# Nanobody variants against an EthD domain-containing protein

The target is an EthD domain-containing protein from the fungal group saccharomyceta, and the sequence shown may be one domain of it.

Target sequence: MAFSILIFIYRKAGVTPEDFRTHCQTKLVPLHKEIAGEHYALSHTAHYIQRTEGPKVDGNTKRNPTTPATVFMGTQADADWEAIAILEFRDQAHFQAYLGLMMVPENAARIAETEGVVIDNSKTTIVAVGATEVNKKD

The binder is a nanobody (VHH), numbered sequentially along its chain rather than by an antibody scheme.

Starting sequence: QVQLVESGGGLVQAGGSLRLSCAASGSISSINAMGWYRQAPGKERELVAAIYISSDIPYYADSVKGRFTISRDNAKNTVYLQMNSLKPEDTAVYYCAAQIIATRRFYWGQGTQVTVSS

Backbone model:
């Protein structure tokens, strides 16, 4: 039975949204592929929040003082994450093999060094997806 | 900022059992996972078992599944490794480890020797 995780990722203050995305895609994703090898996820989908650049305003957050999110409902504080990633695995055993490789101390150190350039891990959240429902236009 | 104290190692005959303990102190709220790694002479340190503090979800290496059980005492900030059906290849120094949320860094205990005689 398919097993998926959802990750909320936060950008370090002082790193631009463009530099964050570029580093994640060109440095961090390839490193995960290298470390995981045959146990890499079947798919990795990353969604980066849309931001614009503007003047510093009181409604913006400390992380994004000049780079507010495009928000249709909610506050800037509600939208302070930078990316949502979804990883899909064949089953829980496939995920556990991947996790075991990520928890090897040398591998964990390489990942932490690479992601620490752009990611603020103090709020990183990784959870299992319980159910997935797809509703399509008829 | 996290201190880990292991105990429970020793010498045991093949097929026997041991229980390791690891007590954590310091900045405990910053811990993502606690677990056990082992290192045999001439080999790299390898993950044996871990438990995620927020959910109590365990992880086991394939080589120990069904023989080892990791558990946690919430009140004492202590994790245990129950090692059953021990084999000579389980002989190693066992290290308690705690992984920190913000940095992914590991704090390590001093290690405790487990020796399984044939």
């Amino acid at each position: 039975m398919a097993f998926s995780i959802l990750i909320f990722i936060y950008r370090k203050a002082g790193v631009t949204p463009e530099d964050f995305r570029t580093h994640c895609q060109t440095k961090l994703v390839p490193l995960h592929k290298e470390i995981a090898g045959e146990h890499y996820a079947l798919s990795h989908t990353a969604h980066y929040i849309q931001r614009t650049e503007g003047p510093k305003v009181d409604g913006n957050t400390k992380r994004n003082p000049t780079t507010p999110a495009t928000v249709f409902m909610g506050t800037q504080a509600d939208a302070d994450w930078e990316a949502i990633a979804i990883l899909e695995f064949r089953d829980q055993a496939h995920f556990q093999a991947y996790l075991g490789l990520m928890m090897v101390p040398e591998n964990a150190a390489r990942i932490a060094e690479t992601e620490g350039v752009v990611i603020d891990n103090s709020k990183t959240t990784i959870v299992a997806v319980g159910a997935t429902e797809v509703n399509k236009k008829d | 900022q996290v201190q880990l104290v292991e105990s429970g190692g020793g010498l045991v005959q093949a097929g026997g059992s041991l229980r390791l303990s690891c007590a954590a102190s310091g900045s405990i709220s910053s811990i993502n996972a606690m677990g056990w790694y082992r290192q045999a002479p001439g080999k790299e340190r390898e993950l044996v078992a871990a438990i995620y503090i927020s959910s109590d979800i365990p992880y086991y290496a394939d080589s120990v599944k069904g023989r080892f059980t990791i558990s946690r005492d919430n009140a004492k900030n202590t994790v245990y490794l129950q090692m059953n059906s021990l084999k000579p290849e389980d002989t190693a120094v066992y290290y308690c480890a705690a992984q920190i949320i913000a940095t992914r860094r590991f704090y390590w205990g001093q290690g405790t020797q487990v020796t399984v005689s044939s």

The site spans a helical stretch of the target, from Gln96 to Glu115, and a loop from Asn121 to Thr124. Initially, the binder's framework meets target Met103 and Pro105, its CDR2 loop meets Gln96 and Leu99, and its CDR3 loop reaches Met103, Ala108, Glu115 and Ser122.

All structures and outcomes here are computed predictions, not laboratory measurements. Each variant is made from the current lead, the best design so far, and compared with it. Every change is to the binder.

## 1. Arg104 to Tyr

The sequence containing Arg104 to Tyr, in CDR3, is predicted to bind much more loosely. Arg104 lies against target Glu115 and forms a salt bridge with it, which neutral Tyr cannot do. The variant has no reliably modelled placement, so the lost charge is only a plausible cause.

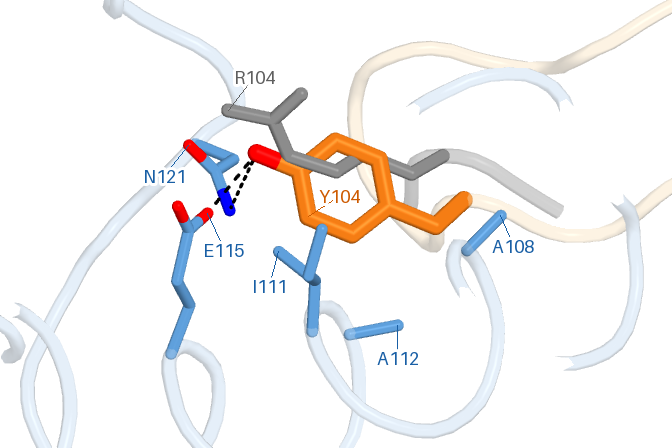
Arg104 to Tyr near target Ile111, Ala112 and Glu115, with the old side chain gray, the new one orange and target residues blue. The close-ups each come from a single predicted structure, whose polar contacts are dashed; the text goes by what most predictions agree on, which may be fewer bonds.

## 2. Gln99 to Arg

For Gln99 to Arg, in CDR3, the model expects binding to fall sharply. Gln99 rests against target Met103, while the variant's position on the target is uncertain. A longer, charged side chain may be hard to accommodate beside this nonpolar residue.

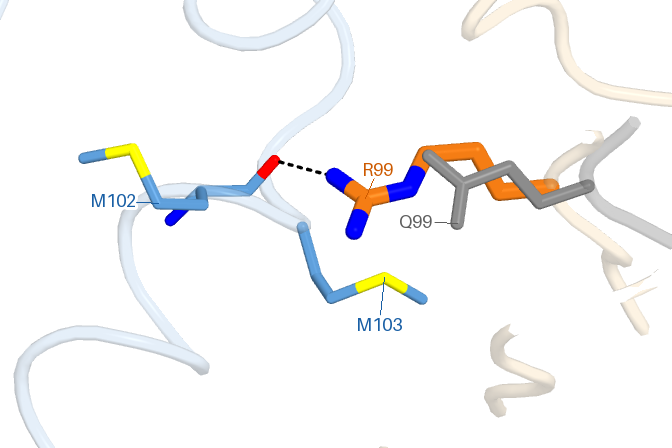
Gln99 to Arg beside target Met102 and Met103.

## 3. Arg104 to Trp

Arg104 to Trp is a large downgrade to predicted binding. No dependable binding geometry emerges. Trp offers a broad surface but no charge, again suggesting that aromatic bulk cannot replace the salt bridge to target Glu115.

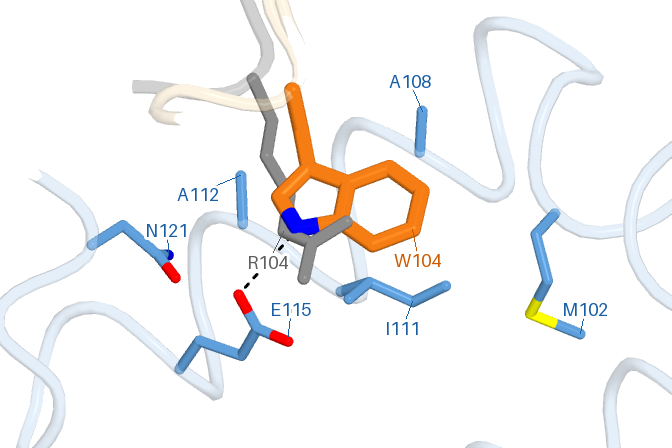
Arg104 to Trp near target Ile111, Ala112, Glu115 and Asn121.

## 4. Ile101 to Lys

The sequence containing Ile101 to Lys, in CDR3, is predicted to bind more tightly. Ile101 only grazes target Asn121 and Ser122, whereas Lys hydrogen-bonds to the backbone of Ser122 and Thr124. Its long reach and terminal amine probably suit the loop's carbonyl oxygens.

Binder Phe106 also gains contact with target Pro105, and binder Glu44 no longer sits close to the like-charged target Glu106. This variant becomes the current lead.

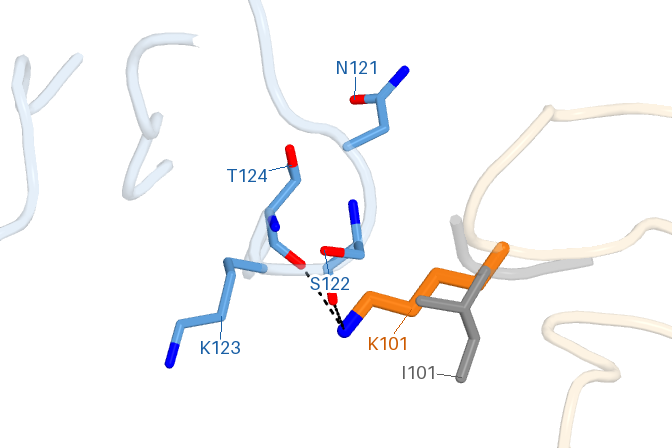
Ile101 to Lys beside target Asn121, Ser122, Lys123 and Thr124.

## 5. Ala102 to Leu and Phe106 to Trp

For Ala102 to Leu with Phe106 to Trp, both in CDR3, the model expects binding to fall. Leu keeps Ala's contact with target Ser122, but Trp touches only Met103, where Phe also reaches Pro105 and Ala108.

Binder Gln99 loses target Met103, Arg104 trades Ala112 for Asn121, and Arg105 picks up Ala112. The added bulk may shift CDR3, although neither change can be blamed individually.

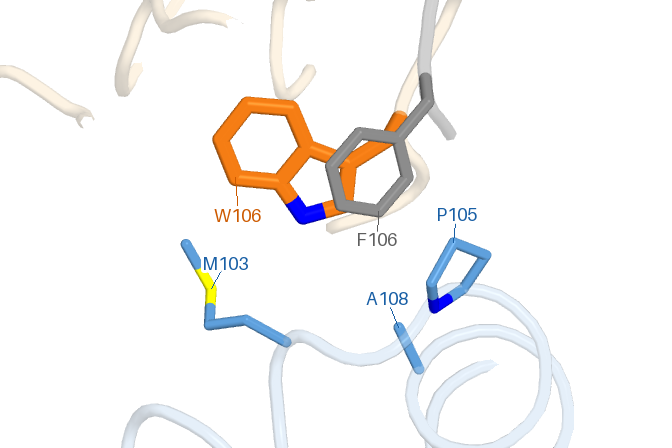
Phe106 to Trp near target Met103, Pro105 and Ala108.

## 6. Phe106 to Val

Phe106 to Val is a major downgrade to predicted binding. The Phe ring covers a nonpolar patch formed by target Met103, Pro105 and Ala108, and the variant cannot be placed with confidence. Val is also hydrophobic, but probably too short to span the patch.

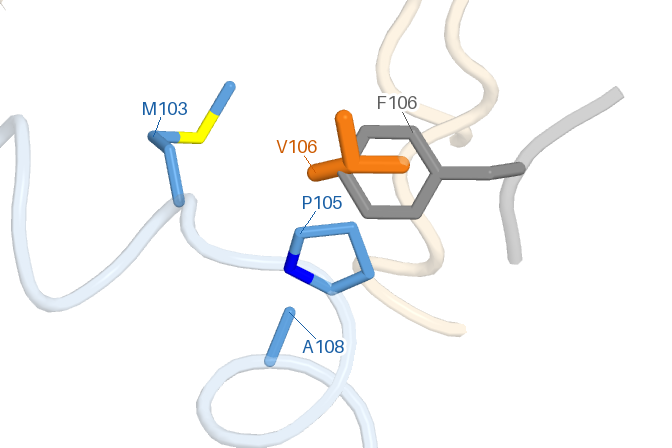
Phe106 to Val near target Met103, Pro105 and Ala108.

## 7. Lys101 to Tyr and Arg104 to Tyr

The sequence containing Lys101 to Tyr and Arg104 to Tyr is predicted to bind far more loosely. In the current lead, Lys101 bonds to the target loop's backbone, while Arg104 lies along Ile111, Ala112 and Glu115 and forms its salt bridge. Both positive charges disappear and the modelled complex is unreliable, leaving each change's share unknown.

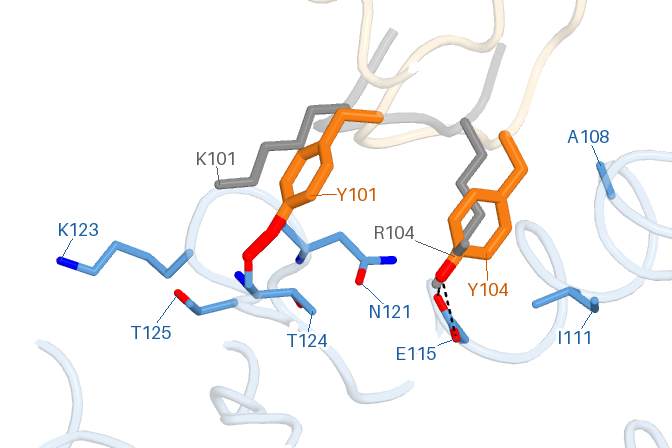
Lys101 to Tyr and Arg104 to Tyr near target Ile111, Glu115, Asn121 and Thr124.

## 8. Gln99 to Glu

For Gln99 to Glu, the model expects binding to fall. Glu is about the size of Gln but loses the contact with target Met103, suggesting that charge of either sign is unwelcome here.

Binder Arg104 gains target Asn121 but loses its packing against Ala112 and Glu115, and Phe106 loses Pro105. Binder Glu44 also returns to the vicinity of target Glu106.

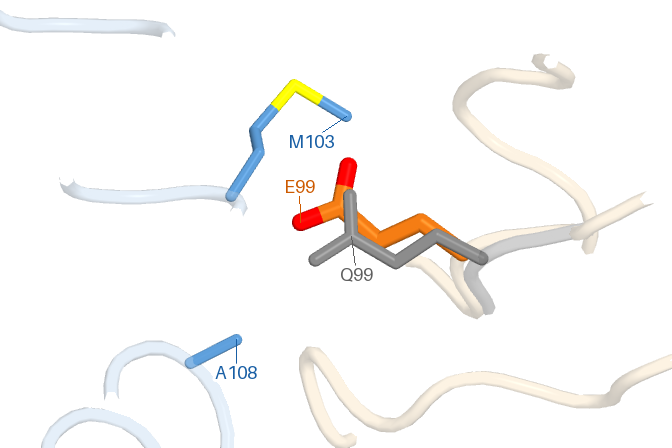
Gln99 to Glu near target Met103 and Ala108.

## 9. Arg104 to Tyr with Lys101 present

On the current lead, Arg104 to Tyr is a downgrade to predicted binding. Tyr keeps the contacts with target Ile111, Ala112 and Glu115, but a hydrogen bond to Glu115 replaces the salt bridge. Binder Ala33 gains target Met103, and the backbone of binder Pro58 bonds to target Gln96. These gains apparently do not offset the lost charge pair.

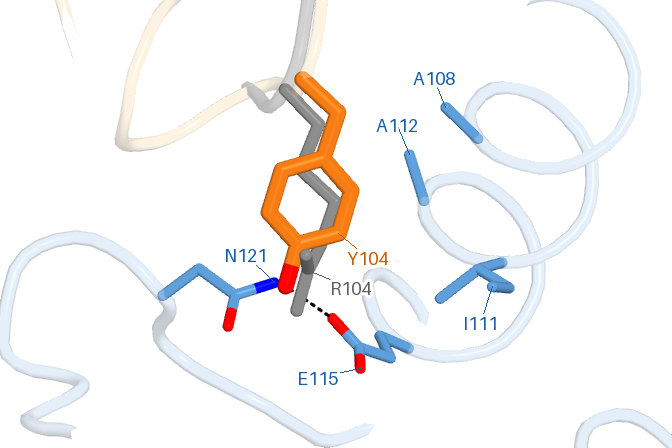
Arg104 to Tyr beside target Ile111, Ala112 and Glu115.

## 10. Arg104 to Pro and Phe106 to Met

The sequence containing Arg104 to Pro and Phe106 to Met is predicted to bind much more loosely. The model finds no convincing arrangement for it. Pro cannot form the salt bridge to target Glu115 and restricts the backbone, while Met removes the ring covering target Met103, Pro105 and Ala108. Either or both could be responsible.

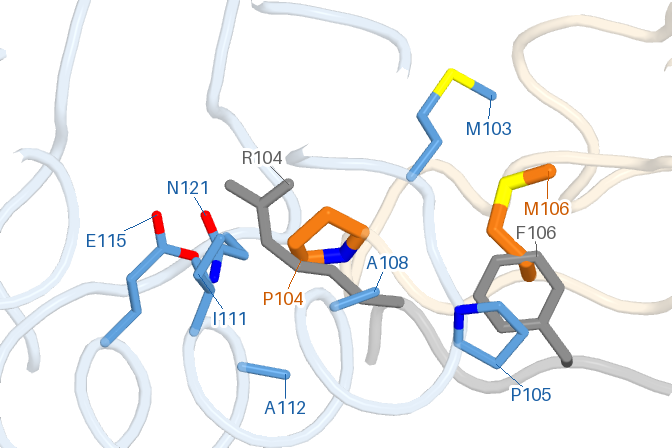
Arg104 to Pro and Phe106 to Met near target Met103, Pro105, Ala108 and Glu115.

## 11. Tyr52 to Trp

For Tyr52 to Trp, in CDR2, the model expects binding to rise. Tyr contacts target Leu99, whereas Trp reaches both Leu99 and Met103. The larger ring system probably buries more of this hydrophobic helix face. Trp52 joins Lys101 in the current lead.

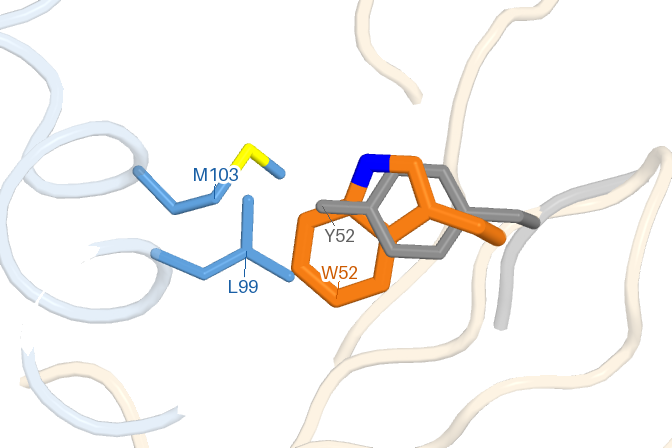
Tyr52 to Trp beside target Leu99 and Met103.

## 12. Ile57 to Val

TASK INSTRUCTIONS
Beginning with the line that contains "## 11. Tyr52 to Trp" and ending with the last line of the data, transcribe each line exactly; pictures stay out.

EXERCISE RESULT
## 11. Tyr52 to Trp

For Tyr52 to Trp, in CDR2, the model expects binding to rise. Tyr contacts target Leu99, whereas Trp reaches both Leu99 and Met103. The larger ring system probably buries more of this hydrophobic helix face. Trp52 joins Lys101 in the current lead.

Tyr52 to Trp beside target Leu99 and Met103.

## 12. Ile57 to Val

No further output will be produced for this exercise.